To begin with, it is important to ensure that your Linux 16.04 system is up to date with all the necessary packages and dependencies. You can do this by running the following commands in the terminal:
```
sudo apt-get update
sudo apt-get upgrade
```
Next, you will need to install the required dependencies for Theano. To do this, you can use the following command:
```
sudo apt-get install python-numpy python-scipy python-dev python-pip python-nose g++ \
python-pygments python-sphinx python-numpy-doc python-pil python-sympy
```
Once you have installed the dependencies, you can proceed to install Theano using pip, which is a package management system for Python. Simply run the following command:
```
pip install Theano
```
After Theano has been successfully installed, you can begin using it to build and train deep learning models. Theano provides a high-level interface that allows users to define and optimize mathematical expressions, making it easier to develop complex models.
To demonstrate the power of Theano, let's consider a simple example of building a neural network for image classification. First, we need to import the required modules:
```
import numpy as np
import theano
import theano.tensor as T
```
Next, we can define the symbolic variables for the input data and the target labels:
```
X = T.matrix('X')
y = T.ivector('y')
```
We can then define the parameters of the neural network, such as the weights and biases:
```
w = theano.shared(np.random.randn(784, 10), name='w')
b = theano.shared(np.zeros(10,), name='b')
```
Next, we can define the activation function and the output of the neural network:
```
p_y_given_x = T.nnet.softmax(T.dot(X, w) + b)

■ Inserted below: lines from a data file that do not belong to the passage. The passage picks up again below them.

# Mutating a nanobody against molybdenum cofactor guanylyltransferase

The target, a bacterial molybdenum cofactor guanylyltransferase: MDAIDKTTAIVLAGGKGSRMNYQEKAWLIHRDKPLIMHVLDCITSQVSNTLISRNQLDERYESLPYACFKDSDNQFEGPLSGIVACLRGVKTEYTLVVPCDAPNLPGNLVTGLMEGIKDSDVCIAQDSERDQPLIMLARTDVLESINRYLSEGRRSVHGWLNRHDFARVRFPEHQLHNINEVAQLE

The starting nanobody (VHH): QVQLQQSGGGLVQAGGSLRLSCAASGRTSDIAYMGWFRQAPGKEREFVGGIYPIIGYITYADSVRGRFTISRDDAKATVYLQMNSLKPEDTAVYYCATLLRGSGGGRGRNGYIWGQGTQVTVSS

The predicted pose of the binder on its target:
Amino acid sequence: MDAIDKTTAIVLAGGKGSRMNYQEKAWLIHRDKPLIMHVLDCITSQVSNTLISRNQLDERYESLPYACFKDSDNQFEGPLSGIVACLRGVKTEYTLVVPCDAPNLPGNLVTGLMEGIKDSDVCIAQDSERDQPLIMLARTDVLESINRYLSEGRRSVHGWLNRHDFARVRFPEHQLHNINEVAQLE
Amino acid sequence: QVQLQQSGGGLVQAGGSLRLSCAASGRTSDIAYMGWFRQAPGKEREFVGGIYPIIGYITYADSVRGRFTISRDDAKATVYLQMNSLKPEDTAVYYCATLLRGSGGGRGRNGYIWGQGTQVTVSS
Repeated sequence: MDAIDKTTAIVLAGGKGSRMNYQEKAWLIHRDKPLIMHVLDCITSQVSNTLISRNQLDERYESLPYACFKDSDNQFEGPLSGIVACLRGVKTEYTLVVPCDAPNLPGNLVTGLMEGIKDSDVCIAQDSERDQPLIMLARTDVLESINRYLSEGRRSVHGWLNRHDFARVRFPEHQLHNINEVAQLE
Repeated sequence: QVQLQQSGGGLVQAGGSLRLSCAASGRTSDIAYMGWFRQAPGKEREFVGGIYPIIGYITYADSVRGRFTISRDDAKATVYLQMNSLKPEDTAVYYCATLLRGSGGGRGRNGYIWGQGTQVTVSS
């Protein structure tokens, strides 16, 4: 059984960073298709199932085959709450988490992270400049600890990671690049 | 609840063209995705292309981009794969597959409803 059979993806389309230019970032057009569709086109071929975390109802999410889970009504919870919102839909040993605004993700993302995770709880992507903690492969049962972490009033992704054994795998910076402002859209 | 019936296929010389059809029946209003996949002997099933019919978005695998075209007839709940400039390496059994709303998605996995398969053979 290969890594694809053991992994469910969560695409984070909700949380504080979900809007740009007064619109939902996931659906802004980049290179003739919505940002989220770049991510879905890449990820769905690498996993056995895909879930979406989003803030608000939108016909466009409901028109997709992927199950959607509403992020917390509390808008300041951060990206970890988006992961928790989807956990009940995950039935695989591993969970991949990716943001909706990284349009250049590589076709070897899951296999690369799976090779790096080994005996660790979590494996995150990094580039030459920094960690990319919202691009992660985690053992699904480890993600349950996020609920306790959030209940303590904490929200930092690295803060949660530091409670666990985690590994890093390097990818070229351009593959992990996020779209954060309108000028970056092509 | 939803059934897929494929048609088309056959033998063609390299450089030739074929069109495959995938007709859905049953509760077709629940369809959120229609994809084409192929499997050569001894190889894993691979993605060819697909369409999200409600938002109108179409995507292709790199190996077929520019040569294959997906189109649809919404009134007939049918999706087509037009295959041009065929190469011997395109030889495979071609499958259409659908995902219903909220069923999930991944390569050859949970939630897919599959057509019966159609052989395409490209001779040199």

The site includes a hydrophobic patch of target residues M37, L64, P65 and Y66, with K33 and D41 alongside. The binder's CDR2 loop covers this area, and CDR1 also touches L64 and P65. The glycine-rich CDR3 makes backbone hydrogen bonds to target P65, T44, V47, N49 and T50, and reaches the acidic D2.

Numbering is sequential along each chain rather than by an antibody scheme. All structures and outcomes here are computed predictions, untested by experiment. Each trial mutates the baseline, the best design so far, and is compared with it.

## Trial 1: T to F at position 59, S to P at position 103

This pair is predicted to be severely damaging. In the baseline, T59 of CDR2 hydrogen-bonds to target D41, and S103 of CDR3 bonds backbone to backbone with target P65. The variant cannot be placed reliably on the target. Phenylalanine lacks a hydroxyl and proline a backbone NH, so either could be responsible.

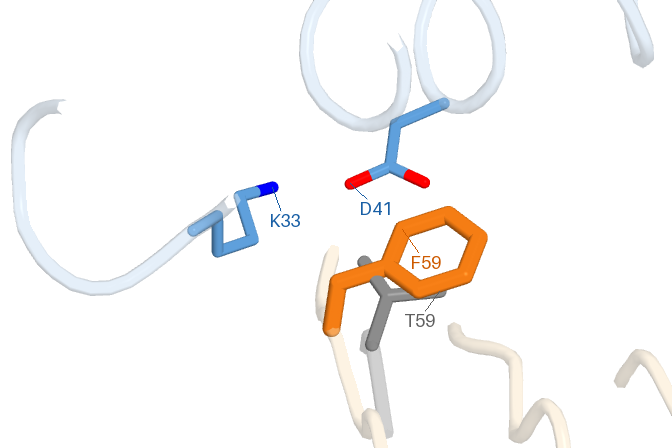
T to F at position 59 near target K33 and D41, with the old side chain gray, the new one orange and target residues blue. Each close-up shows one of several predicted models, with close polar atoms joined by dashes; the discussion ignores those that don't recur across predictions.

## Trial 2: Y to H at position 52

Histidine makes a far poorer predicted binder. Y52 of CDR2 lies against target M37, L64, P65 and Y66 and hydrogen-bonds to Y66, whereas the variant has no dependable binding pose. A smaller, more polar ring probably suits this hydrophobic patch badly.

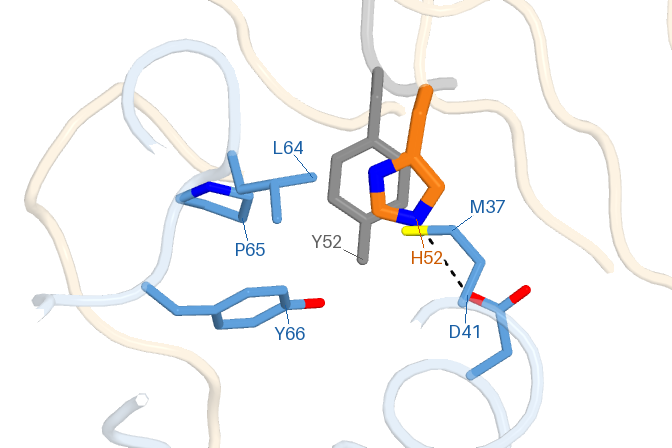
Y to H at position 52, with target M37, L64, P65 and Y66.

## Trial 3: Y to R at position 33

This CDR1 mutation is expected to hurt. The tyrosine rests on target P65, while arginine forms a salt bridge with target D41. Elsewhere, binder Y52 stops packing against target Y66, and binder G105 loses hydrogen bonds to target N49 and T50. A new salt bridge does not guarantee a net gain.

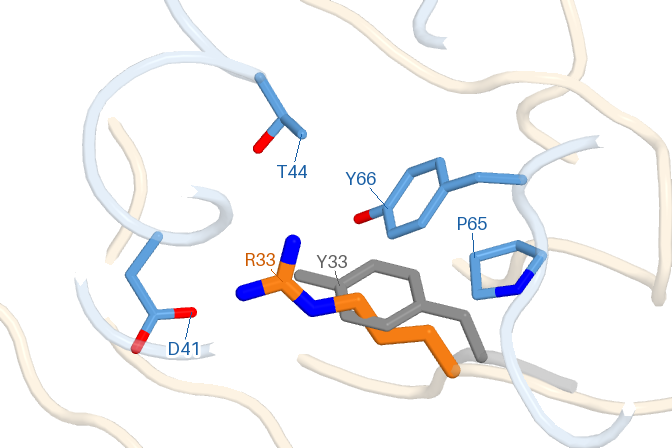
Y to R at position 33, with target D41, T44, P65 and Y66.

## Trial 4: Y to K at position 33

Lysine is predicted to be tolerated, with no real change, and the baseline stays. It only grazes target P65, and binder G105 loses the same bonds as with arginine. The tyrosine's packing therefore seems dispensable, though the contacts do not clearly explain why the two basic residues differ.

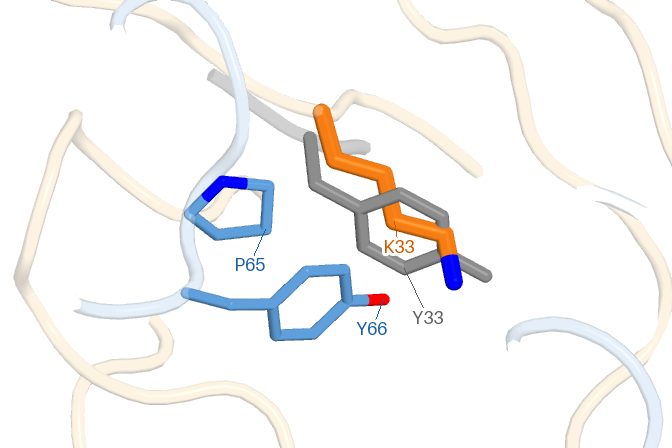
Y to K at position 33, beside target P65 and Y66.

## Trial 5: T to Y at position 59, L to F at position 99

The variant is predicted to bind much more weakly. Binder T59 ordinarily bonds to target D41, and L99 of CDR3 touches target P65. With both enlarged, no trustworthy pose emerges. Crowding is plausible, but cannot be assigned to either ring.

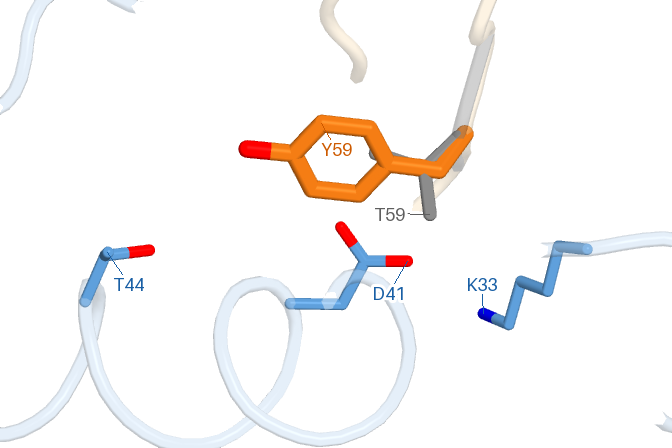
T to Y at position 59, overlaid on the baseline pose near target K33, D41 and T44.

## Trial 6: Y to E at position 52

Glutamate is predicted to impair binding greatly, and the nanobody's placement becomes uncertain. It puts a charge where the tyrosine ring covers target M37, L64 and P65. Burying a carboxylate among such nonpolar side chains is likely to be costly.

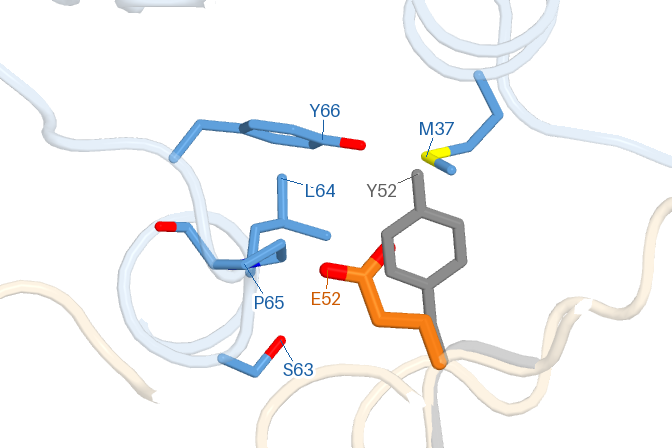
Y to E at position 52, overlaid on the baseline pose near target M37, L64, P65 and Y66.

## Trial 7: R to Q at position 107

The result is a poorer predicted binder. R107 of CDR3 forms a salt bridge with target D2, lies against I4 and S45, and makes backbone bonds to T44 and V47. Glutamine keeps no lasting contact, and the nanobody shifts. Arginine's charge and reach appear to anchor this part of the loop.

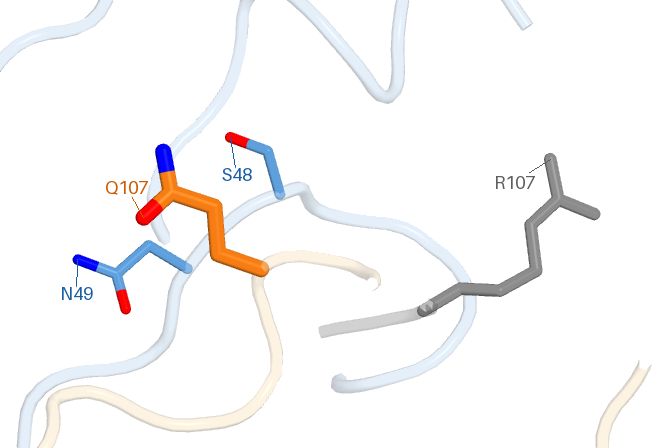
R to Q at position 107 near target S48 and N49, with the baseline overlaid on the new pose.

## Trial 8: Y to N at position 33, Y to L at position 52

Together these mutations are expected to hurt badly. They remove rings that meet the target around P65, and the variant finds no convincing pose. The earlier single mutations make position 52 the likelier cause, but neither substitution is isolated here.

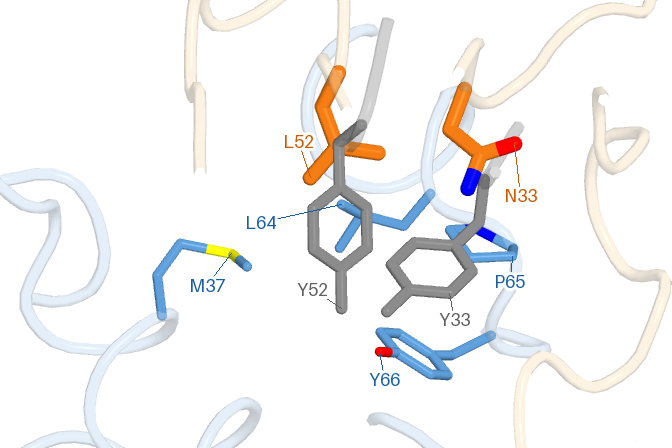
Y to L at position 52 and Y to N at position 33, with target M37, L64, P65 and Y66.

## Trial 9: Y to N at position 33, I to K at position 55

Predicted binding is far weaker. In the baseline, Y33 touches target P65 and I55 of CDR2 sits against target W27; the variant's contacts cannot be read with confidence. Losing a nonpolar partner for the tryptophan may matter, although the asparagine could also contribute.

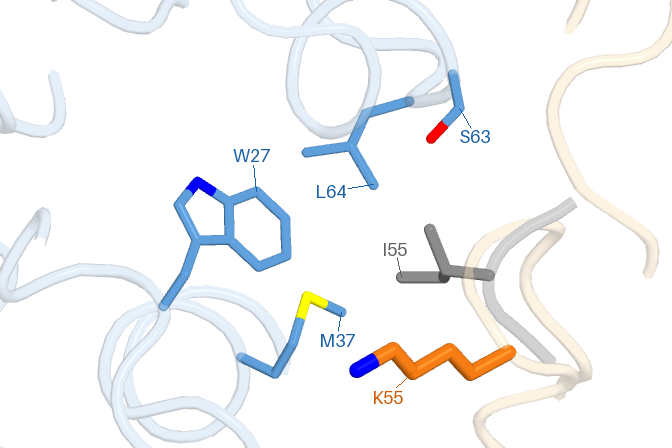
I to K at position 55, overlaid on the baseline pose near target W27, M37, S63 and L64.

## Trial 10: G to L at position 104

y_pred = T.argmax(p_y_given_x, axis=1)
```
Finally, we need to define the cost function and the updates for optimizing the parameters of the neural network:
```
cost = T.mean(T.nnet.categorical_crossentropy(p_y_given_x, y))
grad_w = T.grad(cost, w)
grad_b = T.grad(cost, b)
updates = [(w, w - 0.01 * grad_w),
(b, b - 0.01 * grad_b)]
```
With these components in place, we can compile the Theano function and start training the neural network:
```
train = theano.function(inputs=[X, y], outputs=cost, updates=updates)
for epoch in range(100):
for i in range(n_batches):
cost = train(X_train[i * batch_size:(i + 1) * batch_size], y_train[i * batch_size:(i + 1) * batch_size])
```
By following these steps, you can leverage the power of Theano on Linux 16.04 to build and train deep learning models for various applications. With its efficient optimization techniques and high-level interface, Theano is an invaluable tool for developers and data scientists working in the field of deep learning.